== Segment start ==

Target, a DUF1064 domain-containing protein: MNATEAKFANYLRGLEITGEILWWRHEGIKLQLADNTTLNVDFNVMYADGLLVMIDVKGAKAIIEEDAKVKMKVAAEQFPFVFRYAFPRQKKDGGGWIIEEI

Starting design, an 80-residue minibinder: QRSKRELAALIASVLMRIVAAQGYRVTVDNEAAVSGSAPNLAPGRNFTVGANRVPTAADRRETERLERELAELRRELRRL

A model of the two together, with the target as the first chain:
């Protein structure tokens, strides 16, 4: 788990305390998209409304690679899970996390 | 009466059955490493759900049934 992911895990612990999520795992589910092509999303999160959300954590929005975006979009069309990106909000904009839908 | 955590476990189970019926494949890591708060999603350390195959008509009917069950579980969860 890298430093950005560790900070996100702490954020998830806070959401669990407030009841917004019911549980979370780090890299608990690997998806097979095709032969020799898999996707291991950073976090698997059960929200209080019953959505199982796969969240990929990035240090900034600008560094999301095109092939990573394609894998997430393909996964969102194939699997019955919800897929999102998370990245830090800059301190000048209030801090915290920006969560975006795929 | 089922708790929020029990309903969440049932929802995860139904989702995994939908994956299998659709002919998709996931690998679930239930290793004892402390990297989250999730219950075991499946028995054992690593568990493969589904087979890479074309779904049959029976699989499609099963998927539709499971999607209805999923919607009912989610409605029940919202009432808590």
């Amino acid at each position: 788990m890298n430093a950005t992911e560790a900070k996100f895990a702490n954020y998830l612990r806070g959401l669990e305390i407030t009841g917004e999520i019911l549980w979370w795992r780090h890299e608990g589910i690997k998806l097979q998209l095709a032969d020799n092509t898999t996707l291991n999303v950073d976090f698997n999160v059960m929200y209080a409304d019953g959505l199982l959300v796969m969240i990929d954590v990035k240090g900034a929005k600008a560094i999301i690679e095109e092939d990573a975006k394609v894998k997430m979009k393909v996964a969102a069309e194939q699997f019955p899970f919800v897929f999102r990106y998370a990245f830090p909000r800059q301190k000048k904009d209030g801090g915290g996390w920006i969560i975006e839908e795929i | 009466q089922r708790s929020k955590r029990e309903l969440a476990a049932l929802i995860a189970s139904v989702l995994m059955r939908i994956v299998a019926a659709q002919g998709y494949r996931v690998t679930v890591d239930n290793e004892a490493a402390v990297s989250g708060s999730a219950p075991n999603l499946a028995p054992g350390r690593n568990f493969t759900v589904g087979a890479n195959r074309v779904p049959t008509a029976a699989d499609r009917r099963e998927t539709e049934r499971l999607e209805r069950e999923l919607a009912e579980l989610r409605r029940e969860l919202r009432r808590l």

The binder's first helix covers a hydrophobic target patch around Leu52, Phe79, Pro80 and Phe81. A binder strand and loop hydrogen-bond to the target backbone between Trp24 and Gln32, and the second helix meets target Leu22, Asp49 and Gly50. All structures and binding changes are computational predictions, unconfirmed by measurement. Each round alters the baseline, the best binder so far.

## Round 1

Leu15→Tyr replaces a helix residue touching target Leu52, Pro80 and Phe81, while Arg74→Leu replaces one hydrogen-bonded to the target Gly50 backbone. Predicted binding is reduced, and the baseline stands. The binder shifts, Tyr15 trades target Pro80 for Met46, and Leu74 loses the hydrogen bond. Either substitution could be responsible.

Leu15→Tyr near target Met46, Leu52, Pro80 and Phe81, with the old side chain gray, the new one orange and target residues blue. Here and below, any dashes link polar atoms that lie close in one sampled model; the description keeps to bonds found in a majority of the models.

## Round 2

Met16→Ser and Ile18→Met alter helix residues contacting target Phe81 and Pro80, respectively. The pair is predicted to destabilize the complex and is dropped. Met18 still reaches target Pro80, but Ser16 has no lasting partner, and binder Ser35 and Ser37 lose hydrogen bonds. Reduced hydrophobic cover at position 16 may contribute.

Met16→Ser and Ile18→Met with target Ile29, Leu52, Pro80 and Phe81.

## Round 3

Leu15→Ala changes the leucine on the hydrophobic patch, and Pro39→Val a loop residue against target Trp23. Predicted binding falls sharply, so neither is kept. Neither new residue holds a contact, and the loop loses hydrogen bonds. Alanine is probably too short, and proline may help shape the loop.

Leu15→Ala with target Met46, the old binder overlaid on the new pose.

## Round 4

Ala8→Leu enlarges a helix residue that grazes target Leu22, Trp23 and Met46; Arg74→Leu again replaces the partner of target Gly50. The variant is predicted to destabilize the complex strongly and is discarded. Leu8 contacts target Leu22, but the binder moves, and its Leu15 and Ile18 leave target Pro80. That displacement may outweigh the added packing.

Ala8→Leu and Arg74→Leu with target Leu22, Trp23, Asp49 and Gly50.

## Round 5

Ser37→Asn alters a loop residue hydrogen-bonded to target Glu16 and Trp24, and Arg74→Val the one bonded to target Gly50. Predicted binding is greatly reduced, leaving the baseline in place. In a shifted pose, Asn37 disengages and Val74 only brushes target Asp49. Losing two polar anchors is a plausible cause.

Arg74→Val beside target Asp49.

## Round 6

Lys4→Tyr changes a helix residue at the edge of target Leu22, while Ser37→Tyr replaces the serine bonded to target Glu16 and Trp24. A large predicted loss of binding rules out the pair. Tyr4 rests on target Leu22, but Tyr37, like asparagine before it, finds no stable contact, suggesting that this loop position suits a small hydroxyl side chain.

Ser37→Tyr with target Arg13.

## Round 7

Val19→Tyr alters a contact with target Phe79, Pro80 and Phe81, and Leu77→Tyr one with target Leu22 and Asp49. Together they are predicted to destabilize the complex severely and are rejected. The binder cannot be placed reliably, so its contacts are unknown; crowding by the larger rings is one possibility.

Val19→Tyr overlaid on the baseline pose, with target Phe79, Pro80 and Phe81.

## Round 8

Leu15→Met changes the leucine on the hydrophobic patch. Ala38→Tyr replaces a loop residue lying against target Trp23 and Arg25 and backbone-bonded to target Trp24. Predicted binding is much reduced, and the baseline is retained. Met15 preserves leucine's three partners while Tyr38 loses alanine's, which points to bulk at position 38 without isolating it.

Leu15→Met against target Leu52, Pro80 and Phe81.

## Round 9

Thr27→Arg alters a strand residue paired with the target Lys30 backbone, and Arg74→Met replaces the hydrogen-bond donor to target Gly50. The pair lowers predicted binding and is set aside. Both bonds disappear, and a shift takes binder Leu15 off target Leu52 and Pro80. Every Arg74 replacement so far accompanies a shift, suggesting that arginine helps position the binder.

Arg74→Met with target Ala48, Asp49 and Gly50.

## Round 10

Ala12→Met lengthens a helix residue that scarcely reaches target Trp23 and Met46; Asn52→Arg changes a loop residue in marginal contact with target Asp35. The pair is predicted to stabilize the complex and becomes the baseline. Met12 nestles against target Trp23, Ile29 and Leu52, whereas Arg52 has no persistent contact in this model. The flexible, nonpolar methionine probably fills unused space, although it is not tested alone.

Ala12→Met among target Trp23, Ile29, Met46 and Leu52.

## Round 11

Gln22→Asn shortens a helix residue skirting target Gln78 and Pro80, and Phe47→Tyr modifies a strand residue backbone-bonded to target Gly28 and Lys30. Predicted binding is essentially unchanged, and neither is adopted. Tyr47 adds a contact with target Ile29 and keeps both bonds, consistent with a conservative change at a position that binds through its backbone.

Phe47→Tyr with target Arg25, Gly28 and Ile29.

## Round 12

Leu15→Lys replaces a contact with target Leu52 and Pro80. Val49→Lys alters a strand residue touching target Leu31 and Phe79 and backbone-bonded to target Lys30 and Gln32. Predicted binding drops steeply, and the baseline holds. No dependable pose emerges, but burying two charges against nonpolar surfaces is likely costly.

== Segment end ==

Every piece of the data is to be set down again exactly.

Target, a DUF1064 domain-containing protein: MNATEAKFANYLRGLEITGEILWWRHEGIKLQLADNTTLNVDFNVMYADGLLVMIDVKGAKAIIEEDAKVKMKVAAEQFPFVFRYAFPRQKKDGGGWIIEEI

Starting design, an 80-residue minibinder: QRSKRELAALIASVLMRIVAAQGYRVTVDNEAAVSGSAPNLAPGRNFTVGANRVPTAADRRETERLERELAELRRELRRL

A model of the two together, with the target as the first chain:
């Protein structure tokens, strides 16, 4: 788990305390998209409304690679899970996390 | 009466059955490493759900049934 992911895990612990999520795992589910092509999303999160959300954590929005975006979009069309990106909000904009839908 | 955590476990189970019926494949890591708060999603350390195959008509009917069950579980969860 890298430093950005560790900070996100702490954020998830806070959401669990407030009841917004019911549980979370780090890299608990690997998806097979095709032969020799898999996707291991950073976090698997059960929200209080019953959505199982796969969240990929990035240090900034600008560094999301095109092939990573394609894998997430393909996964969102194939699997019955919800897929999102998370990245830090800059301190000048209030801090915290920006969560975006795929 | 089922708790929020029990309903969440049932929802995860139904989702995994939908994956299998659709002919998709996931690998679930239930290793004892402390990297989250999730219950075991499946028995054992690593568990493969589904087979890479074309779904049959029976699989499609099963998927539709499971999607209805999923919607009912989610409605029940919202009432808590």
């Amino acid at each position: 788990m890298n430093a950005t992911e560790a900070k996100f895990a702490n954020y998830l612990r806070g959401l669990e305390i407030t009841g917004e999520i019911l549980w979370w795992r780090h890299e608990g589910i690997k998806l097979q998209l095709a032969d020799n092509t898999t996707l291991n999303v950073d976090f698997n999160v059960m929200y209080a409304d019953g959505l199982l959300v796969m969240i990929d954590v990035k240090g900034a929005k600008a560094i999301i690679e095109e092939d990573a975006k394609v894998k997430m979009k393909v996964a969102a069309e194939q699997f019955p899970f919800v897929f999102r990106y998370a990245f830090p909000r800059q301190k000048k904009d209030g801090g915290g996390w920006i969560i975006e839908e795929i | 009466q089922r708790s929020k955590r029990e309903l969440a476990a049932l929802i995860a189970s139904v989702l995994m059955r939908i994956v299998a019926a659709q002919g998709y494949r996931v690998t679930v890591d239930n290793e004892a490493a402390v990297s989250g708060s999730a219950p075991n999603l499946a028995p054992g350390r690593n568990f493969t759900v589904g087979a890479n195959r074309v779904p049959t008509a029976a699989d499609r009917r099963e998927t539709e049934r499971l999607e209805r069950e999923l919607a009912e579980l989610r409605r029940e969860l919202r009432r808590l």

The binder's first helix covers a hydrophobic target patch around Leu52, Phe79, Pro80 and Phe81. A binder strand and loop hydrogen-bond to the target backbone between Trp24 and Gln32, and the second helix meets target Leu22, Asp49 and Gly50. All structures and binding changes are computational predictions, unconfirmed by measurement. Each round alters the baseline, the best binder so far.

## Round 1

Leu15→Tyr replaces a helix residue touching target Leu52, Pro80 and Phe81, while Arg74→Leu replaces one hydrogen-bonded to the target Gly50 backbone. Predicted binding is reduced, and the baseline stands. The binder shifts, Tyr15 trades target Pro80 for Met46, and Leu74 loses the hydrogen bond. Either substitution could be responsible.

Leu15→Tyr near target Met46, Leu52, Pro80 and Phe81, with the old side chain gray, the new one orange and target residues blue. Here and below, any dashes link polar atoms that lie close in one sampled model; the description keeps to bonds found in a majority of the models.

## Round 2

Met16→Ser and Ile18→Met alter helix residues contacting target Phe81 and Pro80, respectively. The pair is predicted to destabilize the complex and is dropped. Met18 still reaches target Pro80, but Ser16 has no lasting partner, and binder Ser35 and Ser37 lose hydrogen bonds. Reduced hydrophobic cover at position 16 may contribute.

Met16→Ser and Ile18→Met with target Ile29, Leu52, Pro80 and Phe81.

## Round 3

Leu15→Ala changes the leucine on the hydrophobic patch, and Pro39→Val a loop residue against target Trp23. Predicted binding falls sharply, so neither is kept. Neither new residue holds a contact, and the loop loses hydrogen bonds. Alanine is probably too short, and proline may help shape the loop.

Leu15→Ala with target Met46, the old binder overlaid on the new pose.

## Round 4

Ala8→Leu enlarges a helix residue that grazes target Leu22, Trp23 and Met46; Arg74→Leu again replaces the partner of target Gly50. The variant is predicted to destabilize the complex strongly and is discarded. Leu8 contacts target Leu22, but the binder moves, and its Leu15 and Ile18 leave target Pro80. That displacement may outweigh the added packing.

Ala8→Leu and Arg74→Leu with target Leu22, Trp23, Asp49 and Gly50.

## Round 5

Ser37→Asn alters a loop residue hydrogen-bonded to target Glu16 and Trp24, and Arg74→Val the one bonded to target Gly50. Predicted binding is greatly reduced, leaving the baseline in place. In a shifted pose, Asn37 disengages and Val74 only brushes target Asp49. Losing two polar anchors is a plausible cause.

Arg74→Val beside target Asp49.

## Round 6

Lys4→Tyr changes a helix residue at the edge of target Leu22, while Ser37→Tyr replaces the serine bonded to target Glu16 and Trp24. A large predicted loss of binding rules out the pair. Tyr4 rests on target Leu22, but Tyr37, like asparagine before it, finds no stable contact, suggesting that this loop position suits a small hydroxyl side chain.

Ser37→Tyr with target Arg13.

## Round 7

Val19→Tyr alters a contact with target Phe79, Pro80 and Phe81, and Leu77→Tyr one with target Leu22 and Asp49. Together they are predicted to destabilize the complex severely and are rejected. The binder cannot be placed reliably, so its contacts are unknown; crowding by the larger rings is one possibility.

Val19→Tyr overlaid on the baseline pose, with target Phe79, Pro80 and Phe81.

## Round 8

Leu15→Met changes the leucine on the hydrophobic patch. Ala38→Tyr replaces a loop residue lying against target Trp23 and Arg25 and backbone-bonded to target Trp24. Predicted binding is much reduced, and the baseline is retained. Met15 preserves leucine's three partners while Tyr38 loses alanine's, which points to bulk at position 38 without isolating it.

Leu15→Met against target Leu52, Pro80 and Phe81.

## Round 9

Thr27→Arg alters a strand residue paired with the target Lys30 backbone, and Arg74→Met replaces the hydrogen-bond donor to target Gly50. The pair lowers predicted binding and is set aside. Both bonds disappear, and a shift takes binder Leu15 off target Leu52 and Pro80. Every Arg74 replacement so far accompanies a shift, suggesting that arginine helps position the binder.

Arg74→Met with target Ala48, Asp49 and Gly50.

## Round 10

Ala12→Met lengthens a helix residue that scarcely reaches target Trp23 and Met46; Asn52→Arg changes a loop residue in marginal contact with target Asp35. The pair is predicted to stabilize the complex and becomes the baseline. Met12 nestles against target Trp23, Ile29 and Leu52, whereas Arg52 has no persistent contact in this model. The flexible, nonpolar methionine probably fills unused space, although it is not tested alone.

Ala12→Met among target Trp23, Ile29, Met46 and Leu52.

## Round 11

Gln22→Asn shortens a helix residue skirting target Gln78 and Pro80, and Phe47→Tyr modifies a strand residue backbone-bonded to target Gly28 and Lys30. Predicted binding is essentially unchanged, and neither is adopted. Tyr47 adds a contact with target Ile29 and keeps both bonds, consistent with a conservative change at a position that binds through its backbone.

Phe47→Tyr with target Arg25, Gly28 and Ile29.

## Round 12

Leu15→Lys replaces a contact with target Leu52 and Pro80. Val49→Lys alters a strand residue touching target Leu31 and Phe79 and backbone-bonded to target Lys30 and Gln32. Predicted binding drops steeply, and the baseline holds. No dependable pose emerges, but burying two charges against nonpolar surfaces is likely costly.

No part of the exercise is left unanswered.